In the summer, when the choir at the United Methodist Church is on hiatus, I try to attend a gathering of believers called the Community of the Savior. I used to play for their evening service when they were meeting downtown, but they moved the time of the service to mornings and I could no longer participate. Now they meet in the chapel at the Nazareth seminary called St Bernards School of Theology and Ministry.
Many of the attendees I know from the seminary or from Roberts Wesleyan. They began as an independent group but decided to affiliate with the Free Methodist denomination, an outreach of the Edgewood church. This group feels like family to me and their form of worship is intentional and thoughtful. Everything is a careful balance of the expected and the new so that nothing becomes so rote as to be trite or so overwhelmingly new as to be meaningless. It is a balanced meld of worship and action.
I volunteer in the summers to do whatever they need done, and today they teach me to prepare the Braille bulletin for one of the members who is blind. It just means pulling the Braille translated hymns from notebooks and putting them together in the proper order along with a translation of the liturgy so the woman can participate with everyone else. It is as community should be, making sure everyone's needs are taken care of. Treating people with respect and dignity.

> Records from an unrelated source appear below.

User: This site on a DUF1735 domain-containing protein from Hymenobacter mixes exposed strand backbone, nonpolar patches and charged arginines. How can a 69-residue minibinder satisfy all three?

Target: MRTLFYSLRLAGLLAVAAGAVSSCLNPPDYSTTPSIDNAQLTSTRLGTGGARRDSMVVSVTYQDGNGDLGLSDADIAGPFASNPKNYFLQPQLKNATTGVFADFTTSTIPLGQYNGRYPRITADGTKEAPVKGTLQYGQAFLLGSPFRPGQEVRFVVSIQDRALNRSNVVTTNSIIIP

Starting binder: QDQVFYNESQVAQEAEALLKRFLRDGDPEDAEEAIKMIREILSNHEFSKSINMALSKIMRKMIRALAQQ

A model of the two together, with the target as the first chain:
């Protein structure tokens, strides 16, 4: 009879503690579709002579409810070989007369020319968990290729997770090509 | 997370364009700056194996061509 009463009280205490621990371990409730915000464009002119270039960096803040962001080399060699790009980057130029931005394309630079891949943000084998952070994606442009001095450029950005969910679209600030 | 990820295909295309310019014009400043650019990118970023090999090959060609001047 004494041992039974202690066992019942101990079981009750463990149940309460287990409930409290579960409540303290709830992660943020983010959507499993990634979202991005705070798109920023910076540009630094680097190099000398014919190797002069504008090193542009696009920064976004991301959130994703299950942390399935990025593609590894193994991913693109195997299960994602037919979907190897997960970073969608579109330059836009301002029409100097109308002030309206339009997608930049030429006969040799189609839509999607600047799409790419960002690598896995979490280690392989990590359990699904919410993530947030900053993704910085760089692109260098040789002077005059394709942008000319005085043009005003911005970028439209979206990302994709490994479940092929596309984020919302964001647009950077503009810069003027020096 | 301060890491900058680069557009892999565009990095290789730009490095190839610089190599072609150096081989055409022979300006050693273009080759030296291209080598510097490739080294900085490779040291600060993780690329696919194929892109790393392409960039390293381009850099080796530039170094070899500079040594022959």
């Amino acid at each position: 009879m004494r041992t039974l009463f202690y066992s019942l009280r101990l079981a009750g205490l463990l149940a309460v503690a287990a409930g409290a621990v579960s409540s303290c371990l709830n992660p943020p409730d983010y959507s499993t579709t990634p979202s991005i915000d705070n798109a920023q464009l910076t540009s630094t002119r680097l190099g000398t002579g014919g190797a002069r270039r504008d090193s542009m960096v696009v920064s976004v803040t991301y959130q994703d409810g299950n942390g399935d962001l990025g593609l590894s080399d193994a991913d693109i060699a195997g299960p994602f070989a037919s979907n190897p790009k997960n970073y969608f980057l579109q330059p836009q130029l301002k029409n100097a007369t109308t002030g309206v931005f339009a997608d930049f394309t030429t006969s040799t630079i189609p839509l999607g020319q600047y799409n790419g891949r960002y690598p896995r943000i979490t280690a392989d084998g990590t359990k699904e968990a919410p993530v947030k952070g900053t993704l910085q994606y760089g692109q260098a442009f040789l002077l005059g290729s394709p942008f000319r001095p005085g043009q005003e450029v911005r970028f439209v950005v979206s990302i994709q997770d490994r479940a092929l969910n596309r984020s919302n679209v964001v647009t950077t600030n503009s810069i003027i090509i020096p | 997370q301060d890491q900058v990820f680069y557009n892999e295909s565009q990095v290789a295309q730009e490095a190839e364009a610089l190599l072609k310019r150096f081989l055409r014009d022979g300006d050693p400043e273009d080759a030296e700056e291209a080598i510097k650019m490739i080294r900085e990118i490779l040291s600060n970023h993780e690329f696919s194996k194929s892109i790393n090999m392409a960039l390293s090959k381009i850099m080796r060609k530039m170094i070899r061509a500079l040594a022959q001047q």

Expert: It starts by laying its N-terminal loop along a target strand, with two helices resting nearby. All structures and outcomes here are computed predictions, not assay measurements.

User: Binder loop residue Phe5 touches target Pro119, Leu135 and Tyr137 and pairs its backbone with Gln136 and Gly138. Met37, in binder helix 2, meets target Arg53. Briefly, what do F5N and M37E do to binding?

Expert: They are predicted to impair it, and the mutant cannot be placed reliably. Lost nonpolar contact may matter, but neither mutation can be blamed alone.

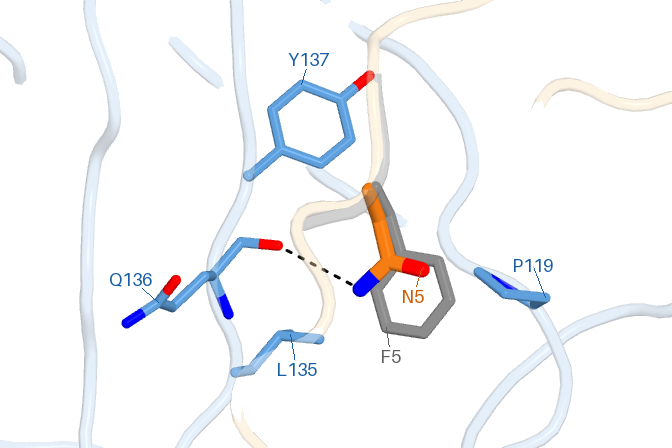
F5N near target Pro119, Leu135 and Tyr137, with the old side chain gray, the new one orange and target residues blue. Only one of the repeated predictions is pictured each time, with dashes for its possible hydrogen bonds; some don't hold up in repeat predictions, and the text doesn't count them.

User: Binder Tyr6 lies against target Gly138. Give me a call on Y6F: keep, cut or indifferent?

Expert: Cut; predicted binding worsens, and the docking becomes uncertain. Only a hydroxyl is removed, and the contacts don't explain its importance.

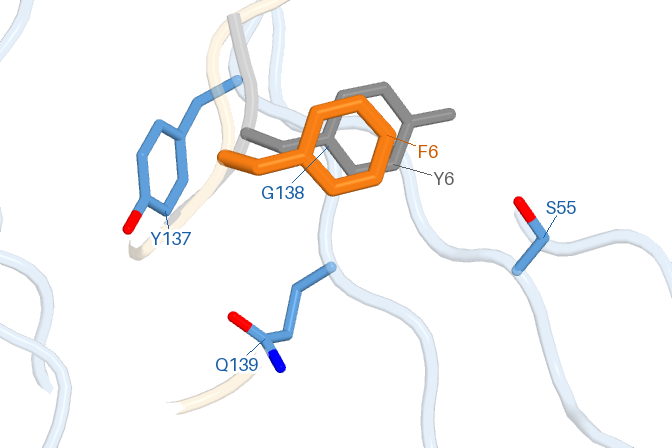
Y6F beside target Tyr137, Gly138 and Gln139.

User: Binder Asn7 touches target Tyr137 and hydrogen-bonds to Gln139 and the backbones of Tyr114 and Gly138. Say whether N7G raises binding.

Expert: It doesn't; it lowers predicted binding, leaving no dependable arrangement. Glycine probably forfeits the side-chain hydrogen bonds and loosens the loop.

The theme of the summer really has been learning about community, and now I have a chance to do something practical about it. I am happy to be able to help, especially when the person I am helping is actually helped. Even if it is such a small thing. I have missed being part of a community where people have your back, as the saying goes. But I am learning about that in so many ways and places. It would be nice to move from the cut throat incivility of the world to the shelter of community.